**ACTIVITY:** The lines below are to be quoted exactly, from the first through the one that contains "Co-folded model of".

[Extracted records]

+---+

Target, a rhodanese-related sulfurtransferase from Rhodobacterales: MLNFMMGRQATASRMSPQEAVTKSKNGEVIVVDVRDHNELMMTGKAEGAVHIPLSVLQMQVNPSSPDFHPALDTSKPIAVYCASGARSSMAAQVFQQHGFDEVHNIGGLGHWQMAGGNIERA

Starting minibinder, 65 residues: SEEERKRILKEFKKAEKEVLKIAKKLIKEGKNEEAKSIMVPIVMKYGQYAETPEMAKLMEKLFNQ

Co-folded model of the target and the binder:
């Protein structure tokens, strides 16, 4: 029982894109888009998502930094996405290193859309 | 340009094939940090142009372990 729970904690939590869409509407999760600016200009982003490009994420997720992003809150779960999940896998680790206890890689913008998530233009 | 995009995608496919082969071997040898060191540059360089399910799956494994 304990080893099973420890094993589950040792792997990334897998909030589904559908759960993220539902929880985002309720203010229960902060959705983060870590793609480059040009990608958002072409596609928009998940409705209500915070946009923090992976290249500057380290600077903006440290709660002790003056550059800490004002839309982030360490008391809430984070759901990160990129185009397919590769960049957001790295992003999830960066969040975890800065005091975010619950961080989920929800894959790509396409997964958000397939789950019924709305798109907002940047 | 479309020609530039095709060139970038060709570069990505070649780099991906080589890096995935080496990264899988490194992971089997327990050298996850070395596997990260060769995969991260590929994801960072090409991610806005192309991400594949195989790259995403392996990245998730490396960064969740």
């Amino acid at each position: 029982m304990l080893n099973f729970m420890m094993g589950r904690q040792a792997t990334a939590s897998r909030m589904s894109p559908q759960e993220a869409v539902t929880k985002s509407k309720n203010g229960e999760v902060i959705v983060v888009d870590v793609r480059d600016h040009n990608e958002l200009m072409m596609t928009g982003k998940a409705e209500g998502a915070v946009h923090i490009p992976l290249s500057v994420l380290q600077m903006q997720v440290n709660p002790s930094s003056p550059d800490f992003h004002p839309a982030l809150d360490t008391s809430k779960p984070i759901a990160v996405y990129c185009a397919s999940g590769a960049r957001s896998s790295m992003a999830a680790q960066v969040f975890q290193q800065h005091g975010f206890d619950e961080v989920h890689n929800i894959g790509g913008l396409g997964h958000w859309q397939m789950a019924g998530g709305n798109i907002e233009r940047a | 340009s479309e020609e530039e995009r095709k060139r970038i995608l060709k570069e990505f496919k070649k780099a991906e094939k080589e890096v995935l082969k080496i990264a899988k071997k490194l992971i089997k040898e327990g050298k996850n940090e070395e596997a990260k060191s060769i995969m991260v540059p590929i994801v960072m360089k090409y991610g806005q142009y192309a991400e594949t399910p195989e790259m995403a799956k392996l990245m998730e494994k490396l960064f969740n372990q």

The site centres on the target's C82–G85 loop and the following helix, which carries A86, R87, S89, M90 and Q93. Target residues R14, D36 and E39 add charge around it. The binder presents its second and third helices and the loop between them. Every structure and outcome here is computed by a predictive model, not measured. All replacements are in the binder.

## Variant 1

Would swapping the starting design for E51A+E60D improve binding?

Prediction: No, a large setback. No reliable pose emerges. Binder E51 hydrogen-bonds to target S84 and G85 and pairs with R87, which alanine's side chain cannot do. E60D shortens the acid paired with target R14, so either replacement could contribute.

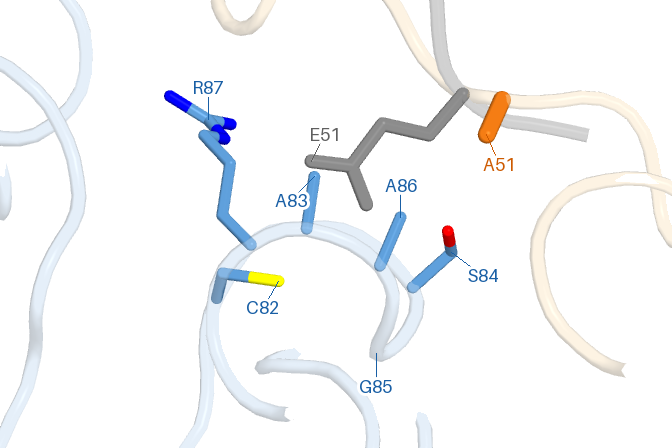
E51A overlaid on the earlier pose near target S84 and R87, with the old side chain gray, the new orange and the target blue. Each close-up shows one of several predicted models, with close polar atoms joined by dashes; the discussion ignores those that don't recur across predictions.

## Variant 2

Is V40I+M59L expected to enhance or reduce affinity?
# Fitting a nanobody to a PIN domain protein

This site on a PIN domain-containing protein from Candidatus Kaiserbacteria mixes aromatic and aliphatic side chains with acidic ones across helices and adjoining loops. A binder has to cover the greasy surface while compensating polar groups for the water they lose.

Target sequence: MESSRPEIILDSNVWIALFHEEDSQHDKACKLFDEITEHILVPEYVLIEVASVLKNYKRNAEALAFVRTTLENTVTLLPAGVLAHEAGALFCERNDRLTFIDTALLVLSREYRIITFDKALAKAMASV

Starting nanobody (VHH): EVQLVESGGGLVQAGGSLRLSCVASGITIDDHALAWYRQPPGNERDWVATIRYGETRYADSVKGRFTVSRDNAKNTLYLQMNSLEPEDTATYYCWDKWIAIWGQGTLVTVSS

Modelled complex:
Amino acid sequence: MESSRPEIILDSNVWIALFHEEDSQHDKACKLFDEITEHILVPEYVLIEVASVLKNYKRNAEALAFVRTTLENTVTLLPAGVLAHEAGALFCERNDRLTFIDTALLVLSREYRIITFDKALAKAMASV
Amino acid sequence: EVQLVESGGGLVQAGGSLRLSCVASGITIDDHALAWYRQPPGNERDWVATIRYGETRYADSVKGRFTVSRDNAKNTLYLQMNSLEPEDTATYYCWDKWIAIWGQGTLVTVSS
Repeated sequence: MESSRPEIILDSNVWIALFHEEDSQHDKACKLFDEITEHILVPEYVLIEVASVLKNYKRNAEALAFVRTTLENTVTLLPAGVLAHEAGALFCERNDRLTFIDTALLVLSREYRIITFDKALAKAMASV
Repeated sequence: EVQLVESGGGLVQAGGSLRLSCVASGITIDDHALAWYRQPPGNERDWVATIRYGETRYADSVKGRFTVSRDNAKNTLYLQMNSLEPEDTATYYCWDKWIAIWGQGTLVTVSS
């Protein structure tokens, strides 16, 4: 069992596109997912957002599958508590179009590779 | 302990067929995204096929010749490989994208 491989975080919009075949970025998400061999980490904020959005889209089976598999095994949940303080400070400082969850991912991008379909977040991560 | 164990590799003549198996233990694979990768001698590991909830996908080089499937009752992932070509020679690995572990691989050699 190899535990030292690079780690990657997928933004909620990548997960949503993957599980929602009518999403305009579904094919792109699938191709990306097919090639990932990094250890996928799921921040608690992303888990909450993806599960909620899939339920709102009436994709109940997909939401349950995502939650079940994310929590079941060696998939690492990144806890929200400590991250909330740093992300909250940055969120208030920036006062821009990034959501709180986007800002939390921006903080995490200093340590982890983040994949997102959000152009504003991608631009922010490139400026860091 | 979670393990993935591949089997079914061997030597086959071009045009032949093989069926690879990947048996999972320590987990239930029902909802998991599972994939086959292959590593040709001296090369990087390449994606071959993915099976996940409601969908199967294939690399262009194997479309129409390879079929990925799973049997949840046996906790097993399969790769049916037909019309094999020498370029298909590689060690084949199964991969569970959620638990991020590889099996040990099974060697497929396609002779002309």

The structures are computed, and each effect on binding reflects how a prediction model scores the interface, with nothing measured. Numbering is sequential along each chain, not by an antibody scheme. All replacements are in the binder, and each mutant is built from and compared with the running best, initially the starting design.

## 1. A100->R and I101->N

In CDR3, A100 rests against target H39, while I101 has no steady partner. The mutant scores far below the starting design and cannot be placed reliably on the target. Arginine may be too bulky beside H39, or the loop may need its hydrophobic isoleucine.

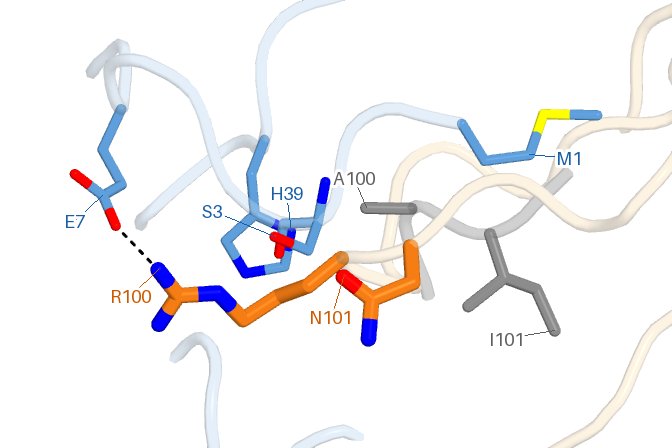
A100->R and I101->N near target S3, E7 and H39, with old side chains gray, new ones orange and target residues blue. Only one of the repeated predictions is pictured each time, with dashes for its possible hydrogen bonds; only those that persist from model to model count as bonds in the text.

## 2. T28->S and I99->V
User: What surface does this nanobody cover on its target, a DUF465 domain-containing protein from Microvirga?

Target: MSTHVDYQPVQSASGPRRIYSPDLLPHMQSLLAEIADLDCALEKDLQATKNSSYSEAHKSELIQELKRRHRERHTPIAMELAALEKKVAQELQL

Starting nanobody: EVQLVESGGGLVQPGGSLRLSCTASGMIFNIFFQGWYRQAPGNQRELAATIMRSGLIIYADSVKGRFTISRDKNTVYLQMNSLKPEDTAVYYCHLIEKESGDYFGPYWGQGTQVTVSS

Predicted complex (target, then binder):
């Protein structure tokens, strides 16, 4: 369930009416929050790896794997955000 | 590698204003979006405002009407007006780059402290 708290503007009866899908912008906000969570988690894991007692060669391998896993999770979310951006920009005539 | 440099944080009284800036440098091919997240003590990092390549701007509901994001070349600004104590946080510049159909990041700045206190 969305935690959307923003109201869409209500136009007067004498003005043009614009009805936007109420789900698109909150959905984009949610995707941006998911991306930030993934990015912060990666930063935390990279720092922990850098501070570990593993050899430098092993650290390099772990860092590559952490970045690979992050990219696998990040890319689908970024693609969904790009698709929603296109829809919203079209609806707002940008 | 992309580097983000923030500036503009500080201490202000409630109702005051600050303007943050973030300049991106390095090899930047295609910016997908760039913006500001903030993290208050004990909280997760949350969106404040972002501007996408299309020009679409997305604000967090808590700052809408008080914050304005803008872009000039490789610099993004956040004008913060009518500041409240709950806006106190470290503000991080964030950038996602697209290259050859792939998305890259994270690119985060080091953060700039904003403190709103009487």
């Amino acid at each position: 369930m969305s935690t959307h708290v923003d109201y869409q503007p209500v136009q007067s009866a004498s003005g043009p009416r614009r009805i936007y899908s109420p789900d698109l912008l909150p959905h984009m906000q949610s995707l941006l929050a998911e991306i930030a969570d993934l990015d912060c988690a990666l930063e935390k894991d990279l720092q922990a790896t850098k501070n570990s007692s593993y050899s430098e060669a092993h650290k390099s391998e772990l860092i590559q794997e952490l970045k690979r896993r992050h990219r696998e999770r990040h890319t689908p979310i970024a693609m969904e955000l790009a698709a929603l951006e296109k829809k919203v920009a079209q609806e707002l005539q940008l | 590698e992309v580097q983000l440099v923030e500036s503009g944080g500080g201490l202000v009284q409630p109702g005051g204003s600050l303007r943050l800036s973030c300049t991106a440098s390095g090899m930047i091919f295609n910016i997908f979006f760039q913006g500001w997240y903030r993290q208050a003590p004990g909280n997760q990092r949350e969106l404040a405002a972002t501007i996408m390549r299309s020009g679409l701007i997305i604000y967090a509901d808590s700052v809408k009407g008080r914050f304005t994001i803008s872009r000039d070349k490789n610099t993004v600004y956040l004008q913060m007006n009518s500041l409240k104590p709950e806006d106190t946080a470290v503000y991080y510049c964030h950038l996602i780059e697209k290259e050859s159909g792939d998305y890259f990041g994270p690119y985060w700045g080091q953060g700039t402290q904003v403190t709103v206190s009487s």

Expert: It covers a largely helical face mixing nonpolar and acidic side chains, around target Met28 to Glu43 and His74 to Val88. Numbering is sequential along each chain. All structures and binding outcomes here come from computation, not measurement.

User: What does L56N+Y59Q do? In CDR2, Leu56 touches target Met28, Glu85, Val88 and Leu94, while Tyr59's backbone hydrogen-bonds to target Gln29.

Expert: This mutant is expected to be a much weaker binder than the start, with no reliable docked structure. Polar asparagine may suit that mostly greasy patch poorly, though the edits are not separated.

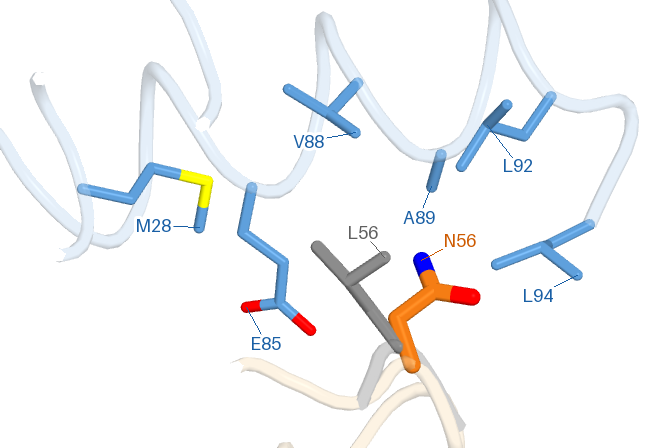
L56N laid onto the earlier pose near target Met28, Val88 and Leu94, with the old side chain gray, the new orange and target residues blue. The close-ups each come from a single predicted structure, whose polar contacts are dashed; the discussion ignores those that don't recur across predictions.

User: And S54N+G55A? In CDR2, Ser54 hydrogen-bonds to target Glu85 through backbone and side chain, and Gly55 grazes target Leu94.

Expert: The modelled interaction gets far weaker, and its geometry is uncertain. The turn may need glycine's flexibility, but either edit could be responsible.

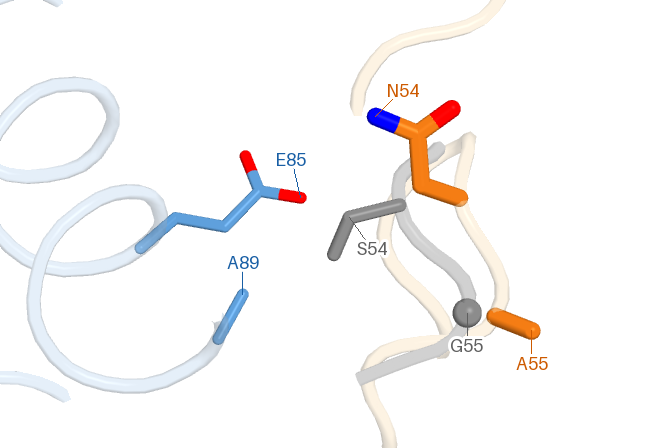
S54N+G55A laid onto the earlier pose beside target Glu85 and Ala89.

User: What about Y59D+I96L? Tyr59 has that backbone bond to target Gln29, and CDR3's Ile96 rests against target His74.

+---+

**PROBLEM SOLUTION:**
Target, a rhodanese-related sulfurtransferase from Rhodobacterales: MLNFMMGRQATASRMSPQEAVTKSKNGEVIVVDVRDHNELMMTGKAEGAVHIPLSVLQMQVNPSSPDFHPALDTSKPIAVYCASGARSSMAAQVFQQHGFDEVHNIGGLGHWQMAGGNIERA

Starting minibinder, 65 residues: SEEERKRILKEFKKAEKEVLKIAKKLIKEGKNEEAKSIMVPIVMKYGQYAETPEMAKLMEKLFNQ

Co-folded model of the target and the binder:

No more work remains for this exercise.